Arguments pertinents :
1. Sur la mise hors de cause de la société Electricité de France :
La Cour a souligné que même si la société n'était ni propriétaire ni exploitante des installations concernées, elle ne peut pas être considérée comme manifestement étrangère au litige potentiel qui pourrait découler de l'expertise ordonnée. La décision rappelle que les parties qui ne sont pas manifestement étrangères à un litige pertinent doivent être appelées en qualité de parties à toute expertise. "La société Electricité de France, alors même qu'elle ne serait ni propriétaire ni exploitante des installations en cause, ne peut être regardée comme manifestement étrangère à un tel litige."
2. Sur l'utilité de la mesure d'expertise :
La Cour a jugé que l'expertise demandée était utile au regard des risques pour la santé liés à l'exposition à des champs électromagnétiques. Elle fait valoir que la corrélation statistique entre l'exposition à de tels champs et des pathologies constitue un motif valable de procéder à cette expertise. "Il convient d'attirer l'attention sur les risques potentiels pour la santé et notamment à la mise en évidence d'une corrélation statistique significative."
Interprétations et citations légales :
L'affaire repose sur l'interprétation de l'article R. 532-1 du code de justice administrative. Ce texte permet au juge des référés d'ordonner des mesures d'instruction utiles à la lumière d'un litige principal potentiel, même en l'absence de décision administrative préalable.
- Code de justice administrative - Article R. 532-1 : "Le juge des référés peut, sur simple requête et même en l'absence de décision administrative préalable, prescrire toute mesure utile d'expertise ou d'instruction."

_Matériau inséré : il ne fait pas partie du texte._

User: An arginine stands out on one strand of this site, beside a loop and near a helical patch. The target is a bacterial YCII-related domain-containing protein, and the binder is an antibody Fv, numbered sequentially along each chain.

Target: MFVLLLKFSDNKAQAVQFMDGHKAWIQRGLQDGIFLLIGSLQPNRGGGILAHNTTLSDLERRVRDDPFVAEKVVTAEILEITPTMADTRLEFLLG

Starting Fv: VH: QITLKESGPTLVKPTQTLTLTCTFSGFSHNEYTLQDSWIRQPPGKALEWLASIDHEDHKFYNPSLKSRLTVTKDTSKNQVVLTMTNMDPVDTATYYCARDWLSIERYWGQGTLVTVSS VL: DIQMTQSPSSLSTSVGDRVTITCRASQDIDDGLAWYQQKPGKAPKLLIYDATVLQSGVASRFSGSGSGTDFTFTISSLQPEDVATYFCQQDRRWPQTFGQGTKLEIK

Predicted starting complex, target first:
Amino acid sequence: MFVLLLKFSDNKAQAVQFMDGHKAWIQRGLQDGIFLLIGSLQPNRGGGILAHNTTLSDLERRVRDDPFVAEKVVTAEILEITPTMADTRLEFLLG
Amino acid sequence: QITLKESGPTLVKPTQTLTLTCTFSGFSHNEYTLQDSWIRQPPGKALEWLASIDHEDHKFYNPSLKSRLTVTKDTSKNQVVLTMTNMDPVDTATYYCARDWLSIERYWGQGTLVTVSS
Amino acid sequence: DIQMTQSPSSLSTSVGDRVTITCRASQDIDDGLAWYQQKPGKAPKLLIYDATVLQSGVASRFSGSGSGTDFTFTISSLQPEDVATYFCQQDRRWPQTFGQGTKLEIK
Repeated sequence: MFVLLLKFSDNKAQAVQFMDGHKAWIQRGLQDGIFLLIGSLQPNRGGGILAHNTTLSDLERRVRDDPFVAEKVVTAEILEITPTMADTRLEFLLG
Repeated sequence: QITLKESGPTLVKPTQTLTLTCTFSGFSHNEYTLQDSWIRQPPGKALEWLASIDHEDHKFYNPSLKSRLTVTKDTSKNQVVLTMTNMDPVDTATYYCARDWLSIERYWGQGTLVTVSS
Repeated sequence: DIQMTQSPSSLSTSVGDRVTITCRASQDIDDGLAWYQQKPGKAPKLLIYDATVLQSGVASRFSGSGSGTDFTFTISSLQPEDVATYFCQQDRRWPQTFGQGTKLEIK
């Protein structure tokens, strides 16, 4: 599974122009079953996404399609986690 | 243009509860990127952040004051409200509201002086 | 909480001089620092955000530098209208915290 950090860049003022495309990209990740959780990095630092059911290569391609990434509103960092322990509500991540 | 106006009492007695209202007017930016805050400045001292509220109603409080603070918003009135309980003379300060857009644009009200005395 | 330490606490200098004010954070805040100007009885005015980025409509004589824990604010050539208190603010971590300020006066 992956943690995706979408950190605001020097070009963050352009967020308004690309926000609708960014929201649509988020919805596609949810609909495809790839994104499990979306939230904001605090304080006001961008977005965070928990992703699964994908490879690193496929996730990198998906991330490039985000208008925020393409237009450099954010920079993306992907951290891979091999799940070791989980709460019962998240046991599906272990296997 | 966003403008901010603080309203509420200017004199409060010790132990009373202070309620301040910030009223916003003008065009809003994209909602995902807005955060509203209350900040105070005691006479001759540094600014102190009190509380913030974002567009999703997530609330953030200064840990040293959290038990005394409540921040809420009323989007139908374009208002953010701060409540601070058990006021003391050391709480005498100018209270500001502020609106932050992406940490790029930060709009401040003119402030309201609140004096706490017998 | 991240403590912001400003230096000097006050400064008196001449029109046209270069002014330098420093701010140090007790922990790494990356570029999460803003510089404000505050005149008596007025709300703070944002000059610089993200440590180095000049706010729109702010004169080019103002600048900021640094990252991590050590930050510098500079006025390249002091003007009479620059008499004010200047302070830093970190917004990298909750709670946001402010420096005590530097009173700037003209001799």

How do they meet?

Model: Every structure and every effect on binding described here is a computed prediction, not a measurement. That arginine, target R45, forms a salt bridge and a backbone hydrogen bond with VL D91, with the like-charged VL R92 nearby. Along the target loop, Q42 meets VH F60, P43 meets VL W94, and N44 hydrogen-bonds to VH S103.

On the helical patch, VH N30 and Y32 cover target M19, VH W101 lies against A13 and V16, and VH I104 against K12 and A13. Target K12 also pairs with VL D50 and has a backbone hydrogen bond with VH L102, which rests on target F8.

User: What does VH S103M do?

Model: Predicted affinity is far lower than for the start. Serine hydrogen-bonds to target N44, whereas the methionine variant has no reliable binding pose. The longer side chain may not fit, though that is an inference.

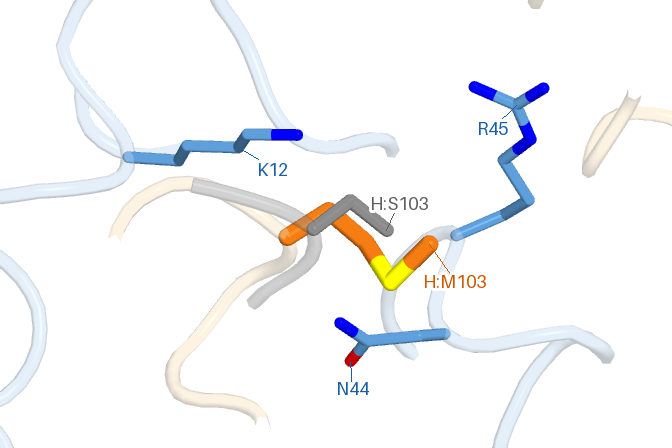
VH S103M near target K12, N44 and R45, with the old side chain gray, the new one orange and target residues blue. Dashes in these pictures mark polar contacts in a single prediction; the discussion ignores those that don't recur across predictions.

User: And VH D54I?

La décision de la Cour fait également écho à la nécessité d'évaluer les parties qui pourraient être impliquées dans un futur litige, en insistant sur le fait que la société Electricité de France, même sans lien direct avec les installations litigieuses, conserve un intérêt à être partie à l'expertise :
- Code de justice administrative - Article L. 511-2 : Invitation à prendre en compte les intérêts en jeu pour une expertise au regard du risque affiché, soulignant que les parties ayant un lien indirect avec les faits doivent aussi être entendues.
Ainsi, la décision montre l'importance de la protection des droits des citoyens face aux risques environnementaux et à la santé, ainsi que le rôle des juridictions administratives pour garantir une instruction complète avant de statuer sur le fond d’un litige.